##### Records for this exercise
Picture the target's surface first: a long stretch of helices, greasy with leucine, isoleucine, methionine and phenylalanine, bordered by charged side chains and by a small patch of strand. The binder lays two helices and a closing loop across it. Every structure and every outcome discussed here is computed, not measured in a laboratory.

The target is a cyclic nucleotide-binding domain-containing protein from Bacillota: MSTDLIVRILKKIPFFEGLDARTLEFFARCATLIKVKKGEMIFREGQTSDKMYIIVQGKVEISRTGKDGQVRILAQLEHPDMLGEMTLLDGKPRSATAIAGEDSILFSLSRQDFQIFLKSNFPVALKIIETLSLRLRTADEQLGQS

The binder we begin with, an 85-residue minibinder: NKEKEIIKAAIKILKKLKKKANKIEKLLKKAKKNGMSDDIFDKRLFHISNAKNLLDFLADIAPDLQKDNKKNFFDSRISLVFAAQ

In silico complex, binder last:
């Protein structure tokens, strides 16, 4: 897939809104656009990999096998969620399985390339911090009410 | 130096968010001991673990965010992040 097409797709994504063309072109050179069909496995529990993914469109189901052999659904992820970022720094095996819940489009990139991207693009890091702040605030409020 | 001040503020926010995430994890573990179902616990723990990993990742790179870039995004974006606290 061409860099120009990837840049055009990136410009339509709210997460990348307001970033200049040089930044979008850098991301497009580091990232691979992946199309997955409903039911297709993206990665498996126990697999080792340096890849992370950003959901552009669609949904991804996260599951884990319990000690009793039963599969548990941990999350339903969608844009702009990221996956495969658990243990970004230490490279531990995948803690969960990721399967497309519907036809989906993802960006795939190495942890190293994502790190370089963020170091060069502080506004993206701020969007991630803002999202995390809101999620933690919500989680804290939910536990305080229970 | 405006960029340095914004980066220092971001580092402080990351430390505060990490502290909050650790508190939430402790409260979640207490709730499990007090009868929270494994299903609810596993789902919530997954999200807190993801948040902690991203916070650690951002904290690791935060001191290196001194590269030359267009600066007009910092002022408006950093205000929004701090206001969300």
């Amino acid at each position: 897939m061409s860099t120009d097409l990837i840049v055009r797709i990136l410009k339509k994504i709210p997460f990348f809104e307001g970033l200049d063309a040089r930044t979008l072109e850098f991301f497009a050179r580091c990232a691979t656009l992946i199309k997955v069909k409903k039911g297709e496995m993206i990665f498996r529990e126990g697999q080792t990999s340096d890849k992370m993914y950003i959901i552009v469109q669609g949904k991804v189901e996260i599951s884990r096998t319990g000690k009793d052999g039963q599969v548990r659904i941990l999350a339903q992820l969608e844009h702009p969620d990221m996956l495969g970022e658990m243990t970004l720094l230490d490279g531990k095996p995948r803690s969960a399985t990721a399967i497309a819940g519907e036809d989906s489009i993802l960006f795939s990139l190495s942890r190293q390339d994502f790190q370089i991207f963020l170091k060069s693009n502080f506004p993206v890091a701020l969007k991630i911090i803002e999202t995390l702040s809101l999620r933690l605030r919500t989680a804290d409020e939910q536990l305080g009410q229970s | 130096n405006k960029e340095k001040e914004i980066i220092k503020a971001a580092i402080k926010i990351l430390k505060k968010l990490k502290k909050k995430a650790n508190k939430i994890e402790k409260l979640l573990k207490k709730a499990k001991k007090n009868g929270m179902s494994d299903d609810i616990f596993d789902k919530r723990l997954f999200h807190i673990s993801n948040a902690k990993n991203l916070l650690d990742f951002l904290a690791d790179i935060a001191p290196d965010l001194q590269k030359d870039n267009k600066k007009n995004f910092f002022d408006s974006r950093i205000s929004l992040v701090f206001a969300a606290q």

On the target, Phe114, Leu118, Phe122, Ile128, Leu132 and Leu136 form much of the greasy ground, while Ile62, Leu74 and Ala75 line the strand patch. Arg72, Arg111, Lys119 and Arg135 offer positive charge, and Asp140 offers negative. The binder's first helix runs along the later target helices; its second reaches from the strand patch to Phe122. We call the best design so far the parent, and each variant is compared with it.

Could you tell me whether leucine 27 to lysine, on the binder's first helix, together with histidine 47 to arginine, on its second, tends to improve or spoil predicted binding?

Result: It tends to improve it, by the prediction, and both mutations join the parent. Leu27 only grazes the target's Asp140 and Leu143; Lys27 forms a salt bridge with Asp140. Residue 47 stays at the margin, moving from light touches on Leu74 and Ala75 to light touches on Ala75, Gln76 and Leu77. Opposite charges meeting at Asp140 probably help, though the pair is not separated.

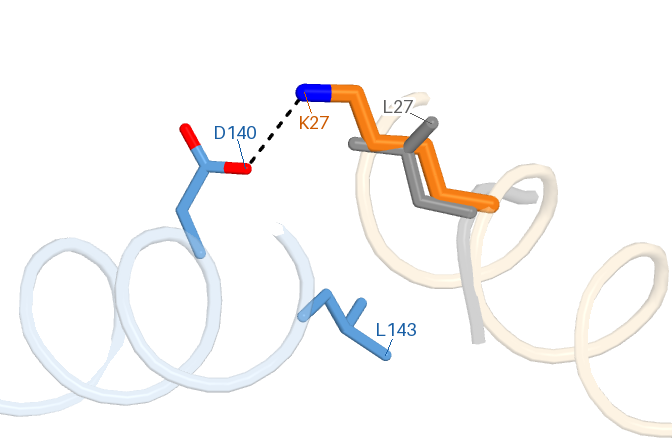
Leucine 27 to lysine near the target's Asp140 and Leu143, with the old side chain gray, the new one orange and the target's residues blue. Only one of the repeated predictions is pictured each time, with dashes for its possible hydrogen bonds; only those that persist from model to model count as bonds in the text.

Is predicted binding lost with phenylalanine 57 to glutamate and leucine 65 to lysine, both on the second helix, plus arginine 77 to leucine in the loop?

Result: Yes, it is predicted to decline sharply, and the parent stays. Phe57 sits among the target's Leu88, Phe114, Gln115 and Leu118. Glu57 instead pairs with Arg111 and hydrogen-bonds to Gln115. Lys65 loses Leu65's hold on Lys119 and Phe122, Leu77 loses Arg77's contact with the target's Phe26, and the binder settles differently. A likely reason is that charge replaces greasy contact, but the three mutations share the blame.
##########
##### Records for this exercise
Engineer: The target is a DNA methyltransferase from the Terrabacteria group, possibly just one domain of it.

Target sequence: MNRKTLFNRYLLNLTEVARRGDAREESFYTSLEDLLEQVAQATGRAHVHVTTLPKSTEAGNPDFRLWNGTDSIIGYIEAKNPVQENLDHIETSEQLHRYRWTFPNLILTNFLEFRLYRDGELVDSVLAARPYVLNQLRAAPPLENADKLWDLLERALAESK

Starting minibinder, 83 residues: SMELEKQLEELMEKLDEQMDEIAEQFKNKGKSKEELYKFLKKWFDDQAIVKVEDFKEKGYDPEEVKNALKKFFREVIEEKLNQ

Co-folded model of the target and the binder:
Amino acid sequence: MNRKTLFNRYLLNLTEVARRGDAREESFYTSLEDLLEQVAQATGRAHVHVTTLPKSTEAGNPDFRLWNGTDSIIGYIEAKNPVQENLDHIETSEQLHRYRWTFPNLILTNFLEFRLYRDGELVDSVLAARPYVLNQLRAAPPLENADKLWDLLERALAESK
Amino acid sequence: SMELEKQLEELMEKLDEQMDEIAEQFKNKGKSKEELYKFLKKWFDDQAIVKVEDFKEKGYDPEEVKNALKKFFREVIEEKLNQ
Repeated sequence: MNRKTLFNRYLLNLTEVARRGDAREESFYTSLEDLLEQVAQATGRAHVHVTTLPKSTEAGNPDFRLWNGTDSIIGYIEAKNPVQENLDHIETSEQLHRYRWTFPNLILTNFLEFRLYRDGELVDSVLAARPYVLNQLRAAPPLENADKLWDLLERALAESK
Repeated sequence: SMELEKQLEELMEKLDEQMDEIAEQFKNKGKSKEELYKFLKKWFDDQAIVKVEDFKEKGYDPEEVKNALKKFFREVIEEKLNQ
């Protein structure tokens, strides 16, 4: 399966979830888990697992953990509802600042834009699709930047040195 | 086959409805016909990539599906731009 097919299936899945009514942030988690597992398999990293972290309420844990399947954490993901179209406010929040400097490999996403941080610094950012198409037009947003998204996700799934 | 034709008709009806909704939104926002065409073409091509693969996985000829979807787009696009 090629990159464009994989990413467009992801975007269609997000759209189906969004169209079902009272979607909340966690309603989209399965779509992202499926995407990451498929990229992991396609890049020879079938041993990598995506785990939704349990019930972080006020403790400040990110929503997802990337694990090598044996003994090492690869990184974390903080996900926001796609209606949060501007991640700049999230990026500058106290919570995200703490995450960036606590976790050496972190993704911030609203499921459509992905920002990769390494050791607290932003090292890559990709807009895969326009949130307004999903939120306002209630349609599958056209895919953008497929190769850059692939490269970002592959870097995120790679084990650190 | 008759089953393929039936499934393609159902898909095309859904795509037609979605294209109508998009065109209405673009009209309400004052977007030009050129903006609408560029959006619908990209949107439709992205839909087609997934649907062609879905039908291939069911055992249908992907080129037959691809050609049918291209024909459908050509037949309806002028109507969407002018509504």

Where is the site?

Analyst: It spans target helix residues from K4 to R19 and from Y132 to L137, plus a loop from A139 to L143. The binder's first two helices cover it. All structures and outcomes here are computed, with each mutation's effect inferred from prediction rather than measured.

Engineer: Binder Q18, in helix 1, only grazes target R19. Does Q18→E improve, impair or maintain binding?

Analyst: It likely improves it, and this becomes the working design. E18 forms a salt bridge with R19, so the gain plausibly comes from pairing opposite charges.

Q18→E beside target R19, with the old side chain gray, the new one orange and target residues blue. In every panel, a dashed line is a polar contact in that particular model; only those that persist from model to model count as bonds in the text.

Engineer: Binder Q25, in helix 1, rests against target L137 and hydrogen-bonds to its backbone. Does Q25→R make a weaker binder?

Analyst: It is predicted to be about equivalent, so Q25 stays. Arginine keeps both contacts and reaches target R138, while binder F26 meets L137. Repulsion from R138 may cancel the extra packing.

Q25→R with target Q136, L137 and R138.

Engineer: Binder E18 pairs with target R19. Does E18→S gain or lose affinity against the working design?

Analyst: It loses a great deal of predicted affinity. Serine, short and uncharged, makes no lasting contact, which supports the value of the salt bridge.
##########
##### Records for this exercise
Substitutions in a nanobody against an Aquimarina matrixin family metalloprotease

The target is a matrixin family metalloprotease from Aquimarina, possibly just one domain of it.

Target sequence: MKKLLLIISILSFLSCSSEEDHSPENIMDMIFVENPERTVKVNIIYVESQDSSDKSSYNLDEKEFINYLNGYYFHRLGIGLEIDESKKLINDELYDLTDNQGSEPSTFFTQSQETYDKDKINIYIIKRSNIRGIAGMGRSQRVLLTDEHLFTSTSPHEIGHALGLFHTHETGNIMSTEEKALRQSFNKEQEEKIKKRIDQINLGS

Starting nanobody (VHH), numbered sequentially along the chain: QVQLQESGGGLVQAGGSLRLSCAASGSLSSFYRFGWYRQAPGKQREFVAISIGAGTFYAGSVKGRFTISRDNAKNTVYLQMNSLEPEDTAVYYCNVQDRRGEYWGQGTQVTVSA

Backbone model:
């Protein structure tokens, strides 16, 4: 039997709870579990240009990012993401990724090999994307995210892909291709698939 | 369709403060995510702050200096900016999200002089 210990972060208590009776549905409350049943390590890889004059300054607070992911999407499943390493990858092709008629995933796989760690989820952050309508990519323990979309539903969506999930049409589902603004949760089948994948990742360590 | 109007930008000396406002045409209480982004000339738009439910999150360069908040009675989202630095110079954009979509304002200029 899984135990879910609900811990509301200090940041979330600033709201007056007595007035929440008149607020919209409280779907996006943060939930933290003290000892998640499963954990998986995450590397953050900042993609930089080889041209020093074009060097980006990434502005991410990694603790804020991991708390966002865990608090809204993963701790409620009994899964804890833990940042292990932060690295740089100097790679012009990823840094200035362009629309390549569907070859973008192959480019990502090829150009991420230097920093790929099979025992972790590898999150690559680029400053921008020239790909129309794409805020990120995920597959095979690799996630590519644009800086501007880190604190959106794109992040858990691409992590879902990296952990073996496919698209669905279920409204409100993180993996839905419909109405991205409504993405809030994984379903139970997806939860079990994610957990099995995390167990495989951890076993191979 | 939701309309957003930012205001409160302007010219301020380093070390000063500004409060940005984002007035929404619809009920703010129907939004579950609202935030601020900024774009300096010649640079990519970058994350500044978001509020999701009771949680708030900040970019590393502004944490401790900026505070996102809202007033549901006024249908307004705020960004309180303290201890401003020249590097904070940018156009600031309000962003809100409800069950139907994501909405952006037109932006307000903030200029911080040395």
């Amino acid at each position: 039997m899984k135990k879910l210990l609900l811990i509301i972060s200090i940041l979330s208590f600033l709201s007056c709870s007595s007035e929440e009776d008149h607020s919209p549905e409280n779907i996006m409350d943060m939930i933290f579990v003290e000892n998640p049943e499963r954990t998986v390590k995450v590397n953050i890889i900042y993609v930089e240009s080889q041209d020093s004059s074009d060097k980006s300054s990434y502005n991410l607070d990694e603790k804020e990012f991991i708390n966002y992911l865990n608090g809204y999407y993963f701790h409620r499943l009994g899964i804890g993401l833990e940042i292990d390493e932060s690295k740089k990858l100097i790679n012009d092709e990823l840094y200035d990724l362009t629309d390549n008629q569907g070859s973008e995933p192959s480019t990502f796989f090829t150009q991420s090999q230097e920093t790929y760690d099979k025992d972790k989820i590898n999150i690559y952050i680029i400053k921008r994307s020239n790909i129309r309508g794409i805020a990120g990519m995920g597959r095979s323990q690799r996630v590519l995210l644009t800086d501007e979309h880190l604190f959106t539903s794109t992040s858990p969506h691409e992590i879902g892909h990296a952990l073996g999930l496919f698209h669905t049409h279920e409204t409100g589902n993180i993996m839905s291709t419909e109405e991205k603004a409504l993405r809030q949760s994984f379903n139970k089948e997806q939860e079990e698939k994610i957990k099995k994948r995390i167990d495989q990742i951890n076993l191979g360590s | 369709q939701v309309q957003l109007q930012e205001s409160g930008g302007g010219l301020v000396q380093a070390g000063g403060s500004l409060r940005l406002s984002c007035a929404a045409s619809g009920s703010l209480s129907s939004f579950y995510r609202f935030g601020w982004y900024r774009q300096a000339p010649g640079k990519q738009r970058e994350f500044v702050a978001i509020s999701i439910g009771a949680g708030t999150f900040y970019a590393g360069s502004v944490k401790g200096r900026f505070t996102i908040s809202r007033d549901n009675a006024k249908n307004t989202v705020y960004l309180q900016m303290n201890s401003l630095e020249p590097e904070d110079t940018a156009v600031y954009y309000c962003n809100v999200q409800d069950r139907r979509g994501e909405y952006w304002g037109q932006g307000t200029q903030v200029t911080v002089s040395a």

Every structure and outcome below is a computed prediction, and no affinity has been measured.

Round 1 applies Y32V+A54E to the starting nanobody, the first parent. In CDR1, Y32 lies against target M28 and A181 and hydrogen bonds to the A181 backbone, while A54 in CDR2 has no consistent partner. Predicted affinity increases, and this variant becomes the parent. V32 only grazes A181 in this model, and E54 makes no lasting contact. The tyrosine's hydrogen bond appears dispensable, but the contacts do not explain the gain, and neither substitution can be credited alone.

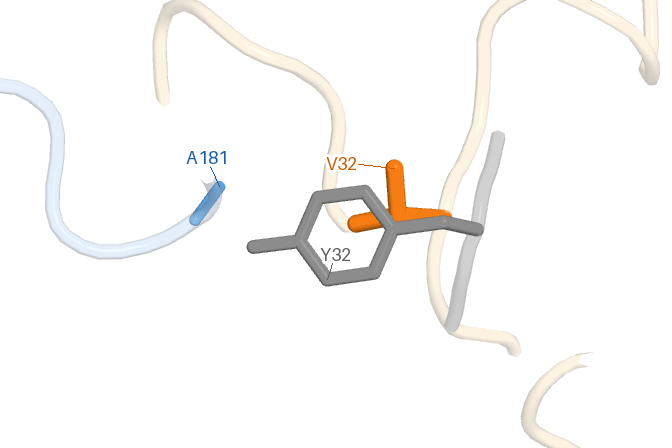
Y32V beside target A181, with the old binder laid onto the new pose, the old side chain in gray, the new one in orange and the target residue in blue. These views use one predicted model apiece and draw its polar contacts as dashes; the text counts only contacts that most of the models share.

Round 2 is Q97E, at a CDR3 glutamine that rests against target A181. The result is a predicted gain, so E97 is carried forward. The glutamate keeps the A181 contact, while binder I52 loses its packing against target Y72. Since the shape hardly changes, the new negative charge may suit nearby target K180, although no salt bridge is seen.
##########
▶ **Exercise directions**
Scan the data for lines containing "salt" and copy all of them.

▶ **Response to this exercise**
Result: It tends to improve it, by the prediction, and both mutations join the parent. Leu27 only grazes the target's Asp140 and Leu143; Lys27 forms a salt bridge with Asp140. Residue 47 stays at the margin, moving from light touches on Leu74 and Ala75 to light touches on Ala75, Gln76 and Leu77. Opposite charges meeting at Asp140 probably help, though the pair is not separated.
Analyst: It likely improves it, and this becomes the working design. E18 forms a salt bridge with R19, so the gain plausibly comes from pairing opposite charges.
Analyst: It loses a great deal of predicted affinity. Serine, short and uncharged, makes no lasting contact, which supports the value of the salt bridge.
Round 2 is Q97E, at a CDR3 glutamine that rests against target A181. The result is a predicted gain, so E97 is carried forward. The glutamate keeps the A181 contact, while binder I52 loses its packing against target Y72. Since the shape hardly changes, the new negative charge may suit nearby target K180, although no salt bridge is seen.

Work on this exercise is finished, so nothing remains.